● WHAT THE EXERCISE ASKS: Go through the material under this sentence. Return every line holding "glutamate".

+++

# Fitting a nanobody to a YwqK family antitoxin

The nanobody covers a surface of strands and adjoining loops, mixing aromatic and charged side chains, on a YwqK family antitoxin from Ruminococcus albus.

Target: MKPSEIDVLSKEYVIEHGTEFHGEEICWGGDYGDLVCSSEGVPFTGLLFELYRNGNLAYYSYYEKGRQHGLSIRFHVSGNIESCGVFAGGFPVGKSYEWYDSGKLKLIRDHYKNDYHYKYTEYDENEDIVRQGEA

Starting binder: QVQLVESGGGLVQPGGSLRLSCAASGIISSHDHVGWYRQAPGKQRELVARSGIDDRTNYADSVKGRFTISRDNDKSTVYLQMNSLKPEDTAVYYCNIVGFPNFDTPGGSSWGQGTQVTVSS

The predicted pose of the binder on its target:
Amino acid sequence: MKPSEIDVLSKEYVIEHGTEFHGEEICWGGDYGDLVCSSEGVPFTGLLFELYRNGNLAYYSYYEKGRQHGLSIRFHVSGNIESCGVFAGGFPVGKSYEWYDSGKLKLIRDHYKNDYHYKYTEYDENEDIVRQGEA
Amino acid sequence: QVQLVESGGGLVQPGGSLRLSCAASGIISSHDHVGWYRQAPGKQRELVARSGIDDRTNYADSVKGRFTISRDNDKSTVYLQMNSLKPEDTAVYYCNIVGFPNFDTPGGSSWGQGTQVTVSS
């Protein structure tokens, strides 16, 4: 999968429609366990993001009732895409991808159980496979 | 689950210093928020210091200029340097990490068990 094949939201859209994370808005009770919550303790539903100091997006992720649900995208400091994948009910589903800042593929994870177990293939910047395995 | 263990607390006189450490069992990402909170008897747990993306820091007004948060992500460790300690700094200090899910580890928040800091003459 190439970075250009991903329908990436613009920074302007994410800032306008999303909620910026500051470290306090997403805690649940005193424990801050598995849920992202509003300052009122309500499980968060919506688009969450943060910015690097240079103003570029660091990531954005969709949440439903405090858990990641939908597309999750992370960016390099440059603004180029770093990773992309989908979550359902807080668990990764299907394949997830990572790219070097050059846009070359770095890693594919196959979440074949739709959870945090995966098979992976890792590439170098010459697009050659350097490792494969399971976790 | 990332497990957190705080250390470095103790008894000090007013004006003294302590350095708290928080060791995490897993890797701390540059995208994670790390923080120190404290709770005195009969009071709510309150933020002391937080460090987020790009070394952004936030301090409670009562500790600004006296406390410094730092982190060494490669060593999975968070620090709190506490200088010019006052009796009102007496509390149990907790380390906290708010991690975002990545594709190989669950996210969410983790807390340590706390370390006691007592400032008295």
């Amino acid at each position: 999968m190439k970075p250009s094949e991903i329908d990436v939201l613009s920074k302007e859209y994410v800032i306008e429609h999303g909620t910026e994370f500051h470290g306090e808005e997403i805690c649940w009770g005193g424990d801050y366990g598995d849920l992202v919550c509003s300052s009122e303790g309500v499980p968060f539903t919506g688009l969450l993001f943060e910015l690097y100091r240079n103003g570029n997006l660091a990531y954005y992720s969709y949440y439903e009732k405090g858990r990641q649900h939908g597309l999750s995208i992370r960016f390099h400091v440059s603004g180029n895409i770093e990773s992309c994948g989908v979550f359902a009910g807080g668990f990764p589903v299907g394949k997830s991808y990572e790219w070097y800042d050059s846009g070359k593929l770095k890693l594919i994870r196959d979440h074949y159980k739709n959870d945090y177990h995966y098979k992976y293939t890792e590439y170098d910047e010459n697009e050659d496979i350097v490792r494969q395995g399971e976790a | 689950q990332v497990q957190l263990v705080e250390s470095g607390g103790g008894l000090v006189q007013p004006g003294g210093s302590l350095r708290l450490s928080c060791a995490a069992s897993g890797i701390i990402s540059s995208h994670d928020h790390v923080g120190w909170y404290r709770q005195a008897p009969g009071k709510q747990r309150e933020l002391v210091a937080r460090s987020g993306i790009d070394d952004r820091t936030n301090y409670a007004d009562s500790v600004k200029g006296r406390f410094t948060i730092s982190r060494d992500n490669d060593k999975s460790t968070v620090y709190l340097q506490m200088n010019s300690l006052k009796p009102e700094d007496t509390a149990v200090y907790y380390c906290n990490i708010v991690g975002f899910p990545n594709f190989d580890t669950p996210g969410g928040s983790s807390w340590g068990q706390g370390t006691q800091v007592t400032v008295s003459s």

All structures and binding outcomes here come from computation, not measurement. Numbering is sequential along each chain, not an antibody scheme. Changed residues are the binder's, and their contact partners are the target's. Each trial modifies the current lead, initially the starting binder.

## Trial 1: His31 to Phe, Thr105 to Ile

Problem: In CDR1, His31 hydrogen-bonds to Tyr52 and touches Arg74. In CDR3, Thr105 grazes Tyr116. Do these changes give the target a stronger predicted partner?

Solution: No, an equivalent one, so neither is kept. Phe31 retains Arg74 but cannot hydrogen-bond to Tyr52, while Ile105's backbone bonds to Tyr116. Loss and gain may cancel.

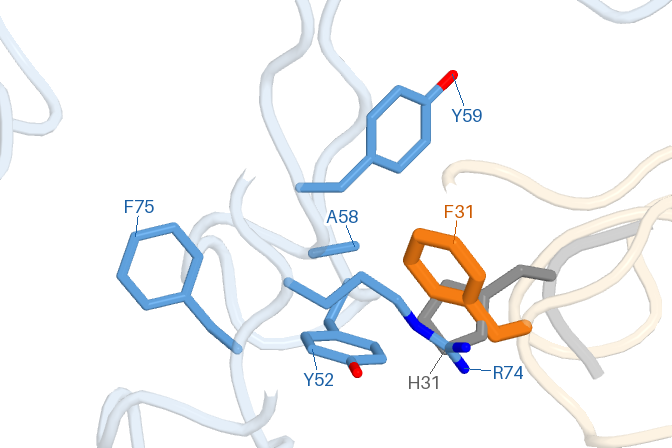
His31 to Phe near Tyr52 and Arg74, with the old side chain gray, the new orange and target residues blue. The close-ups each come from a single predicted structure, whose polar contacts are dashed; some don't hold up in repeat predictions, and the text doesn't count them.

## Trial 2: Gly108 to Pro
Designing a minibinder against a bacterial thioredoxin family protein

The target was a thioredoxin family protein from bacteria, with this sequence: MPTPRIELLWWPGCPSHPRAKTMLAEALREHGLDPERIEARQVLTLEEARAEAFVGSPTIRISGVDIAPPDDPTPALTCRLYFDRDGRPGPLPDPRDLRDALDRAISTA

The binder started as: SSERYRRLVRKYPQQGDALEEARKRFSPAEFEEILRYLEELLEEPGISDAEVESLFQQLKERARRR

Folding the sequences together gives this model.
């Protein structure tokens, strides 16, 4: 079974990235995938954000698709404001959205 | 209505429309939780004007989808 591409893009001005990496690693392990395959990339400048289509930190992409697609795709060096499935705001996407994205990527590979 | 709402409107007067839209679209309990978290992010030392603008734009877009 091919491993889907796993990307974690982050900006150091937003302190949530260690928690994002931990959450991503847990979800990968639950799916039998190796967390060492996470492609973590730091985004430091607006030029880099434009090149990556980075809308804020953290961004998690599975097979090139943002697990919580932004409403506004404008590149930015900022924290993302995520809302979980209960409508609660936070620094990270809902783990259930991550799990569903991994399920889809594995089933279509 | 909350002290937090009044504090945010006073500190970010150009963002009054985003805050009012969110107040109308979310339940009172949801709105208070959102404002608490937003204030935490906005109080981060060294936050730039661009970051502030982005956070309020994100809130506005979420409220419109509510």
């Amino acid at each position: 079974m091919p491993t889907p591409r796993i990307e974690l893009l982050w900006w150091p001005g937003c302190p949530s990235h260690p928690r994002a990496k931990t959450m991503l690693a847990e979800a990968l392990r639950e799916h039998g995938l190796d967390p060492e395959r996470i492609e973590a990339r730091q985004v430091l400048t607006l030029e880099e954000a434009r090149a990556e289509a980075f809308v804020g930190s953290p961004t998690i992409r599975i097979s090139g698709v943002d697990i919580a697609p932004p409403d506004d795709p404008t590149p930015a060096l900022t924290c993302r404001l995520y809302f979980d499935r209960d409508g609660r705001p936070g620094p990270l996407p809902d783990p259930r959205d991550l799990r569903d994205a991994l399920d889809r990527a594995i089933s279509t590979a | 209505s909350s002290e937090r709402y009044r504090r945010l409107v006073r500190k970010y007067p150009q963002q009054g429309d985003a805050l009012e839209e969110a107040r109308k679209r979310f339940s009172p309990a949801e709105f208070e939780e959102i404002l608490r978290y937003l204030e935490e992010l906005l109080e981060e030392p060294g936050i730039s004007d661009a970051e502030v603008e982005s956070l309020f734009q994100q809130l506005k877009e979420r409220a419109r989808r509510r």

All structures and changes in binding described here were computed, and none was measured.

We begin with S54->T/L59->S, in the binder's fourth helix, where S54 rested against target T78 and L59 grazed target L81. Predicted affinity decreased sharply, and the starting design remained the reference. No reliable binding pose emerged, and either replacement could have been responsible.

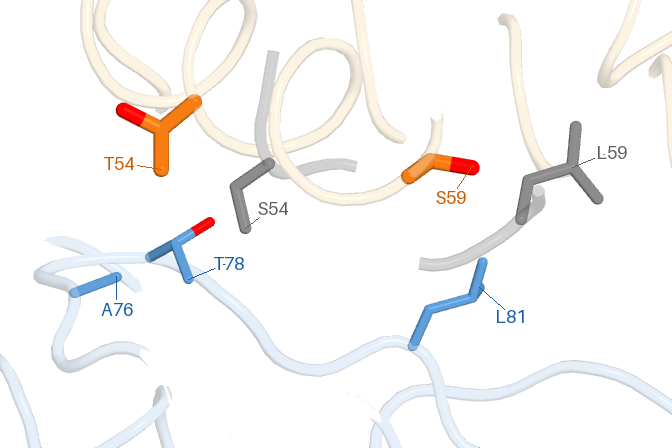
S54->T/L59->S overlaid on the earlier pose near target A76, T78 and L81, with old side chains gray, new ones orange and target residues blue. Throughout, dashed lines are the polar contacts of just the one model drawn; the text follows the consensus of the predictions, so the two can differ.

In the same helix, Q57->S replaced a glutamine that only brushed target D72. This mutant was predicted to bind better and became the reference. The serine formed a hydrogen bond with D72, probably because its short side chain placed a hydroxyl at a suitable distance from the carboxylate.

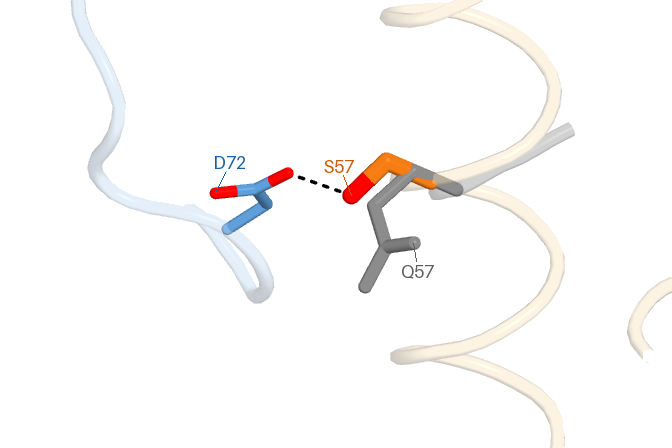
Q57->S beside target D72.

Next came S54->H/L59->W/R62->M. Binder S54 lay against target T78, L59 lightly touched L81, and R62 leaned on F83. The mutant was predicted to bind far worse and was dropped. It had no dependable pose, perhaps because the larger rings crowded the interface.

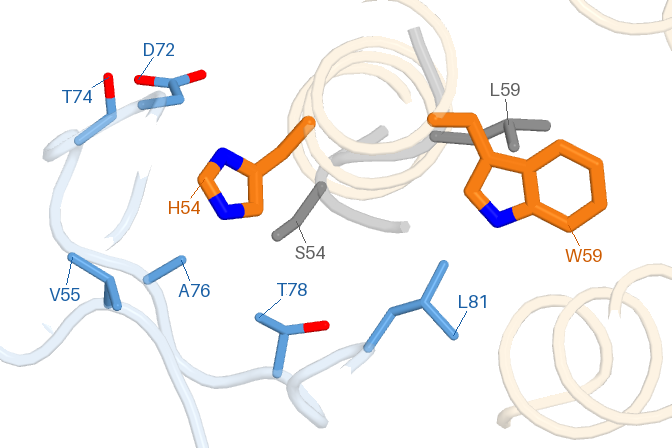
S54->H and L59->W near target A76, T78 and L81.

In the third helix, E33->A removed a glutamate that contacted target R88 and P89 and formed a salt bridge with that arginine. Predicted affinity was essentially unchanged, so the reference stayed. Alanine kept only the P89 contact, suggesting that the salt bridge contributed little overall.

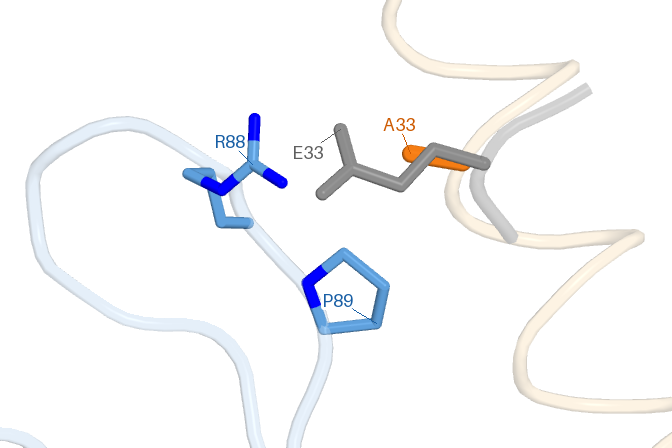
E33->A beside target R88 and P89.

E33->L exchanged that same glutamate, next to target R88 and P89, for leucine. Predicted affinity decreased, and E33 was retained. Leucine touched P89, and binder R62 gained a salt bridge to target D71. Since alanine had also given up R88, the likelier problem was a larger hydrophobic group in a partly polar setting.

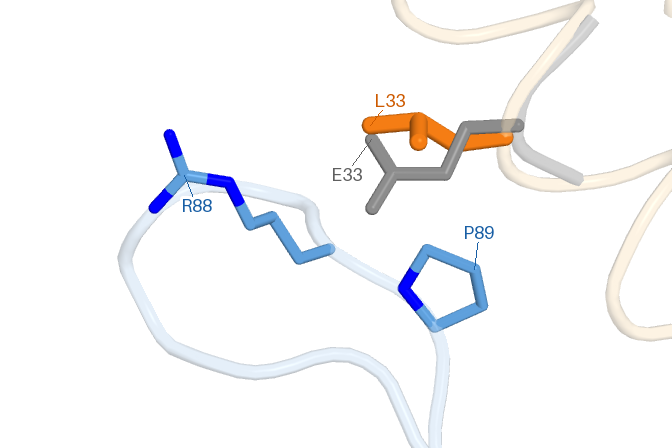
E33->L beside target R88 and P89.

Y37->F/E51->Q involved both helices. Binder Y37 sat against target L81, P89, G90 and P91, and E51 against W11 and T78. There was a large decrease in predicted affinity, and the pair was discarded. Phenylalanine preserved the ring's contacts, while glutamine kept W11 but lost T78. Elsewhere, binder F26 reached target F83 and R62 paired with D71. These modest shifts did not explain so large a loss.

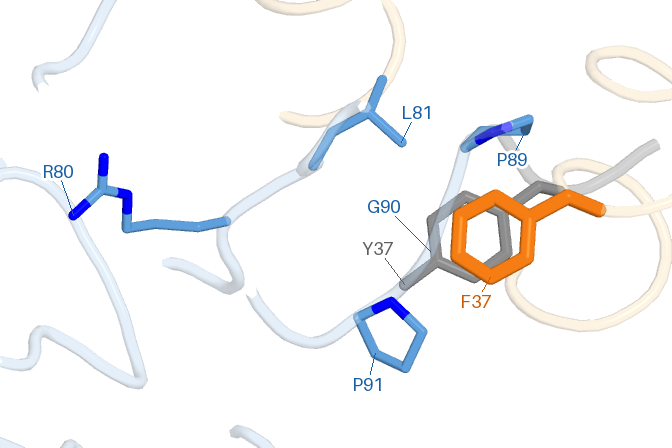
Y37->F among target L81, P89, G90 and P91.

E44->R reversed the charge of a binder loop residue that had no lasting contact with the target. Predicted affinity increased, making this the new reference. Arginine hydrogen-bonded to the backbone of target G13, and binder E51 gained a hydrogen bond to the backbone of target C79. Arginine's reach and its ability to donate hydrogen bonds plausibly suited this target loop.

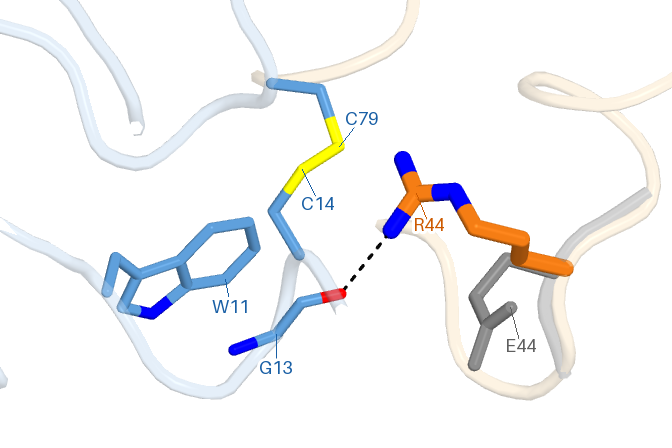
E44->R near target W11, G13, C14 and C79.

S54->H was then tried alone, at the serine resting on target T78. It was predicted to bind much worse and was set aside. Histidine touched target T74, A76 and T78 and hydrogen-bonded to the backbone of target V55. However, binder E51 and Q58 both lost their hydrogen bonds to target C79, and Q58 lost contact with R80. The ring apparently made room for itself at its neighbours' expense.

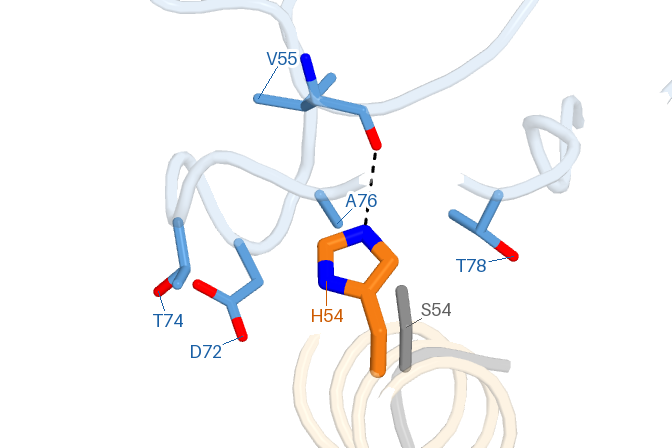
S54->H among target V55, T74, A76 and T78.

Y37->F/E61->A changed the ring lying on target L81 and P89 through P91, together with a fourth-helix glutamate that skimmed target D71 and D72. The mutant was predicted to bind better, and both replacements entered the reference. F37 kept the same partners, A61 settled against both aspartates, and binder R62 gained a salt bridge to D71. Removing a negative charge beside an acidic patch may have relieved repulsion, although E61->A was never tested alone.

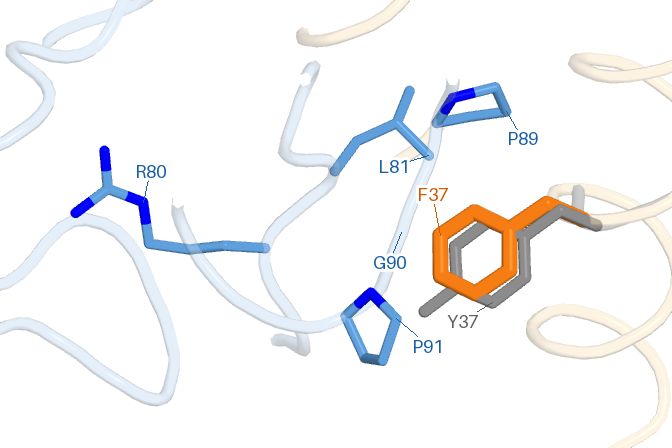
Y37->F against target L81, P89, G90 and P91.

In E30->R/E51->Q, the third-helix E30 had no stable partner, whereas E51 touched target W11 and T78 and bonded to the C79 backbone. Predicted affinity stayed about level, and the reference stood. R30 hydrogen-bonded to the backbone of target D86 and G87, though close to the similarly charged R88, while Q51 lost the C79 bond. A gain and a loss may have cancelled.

+++

● ANSWER TO THIS TASK:
In the third helix, E33->A removed a glutamate that contacted target R88 and P89 and formed a salt bridge with that arginine. Predicted affinity was essentially unchanged, so the reference stayed. Alanine kept only the P89 contact, suggesting that the salt bridge contributed little overall.
E33->L exchanged that same glutamate, next to target R88 and P89, for leucine. Predicted affinity decreased, and E33 was retained. Leucine touched P89, and binder R62 gained a salt bridge to target D71. Since alanine had also given up R88, the likelier problem was a larger hydrophobic group in a partly polar setting.
Y37->F/E61->A changed the ring lying on target L81 and P89 through P91, together with a fourth-helix glutamate that skimmed target D71 and D72. The mutant was predicted to bind better, and both replacements entered the reference. F37 kept the same partners, A61 settled against both aspartates, and binder R62 gained a salt bridge to D71. Removing a negative charge beside an acidic patch may have relieved repulsion, although E61->A was never tested alone.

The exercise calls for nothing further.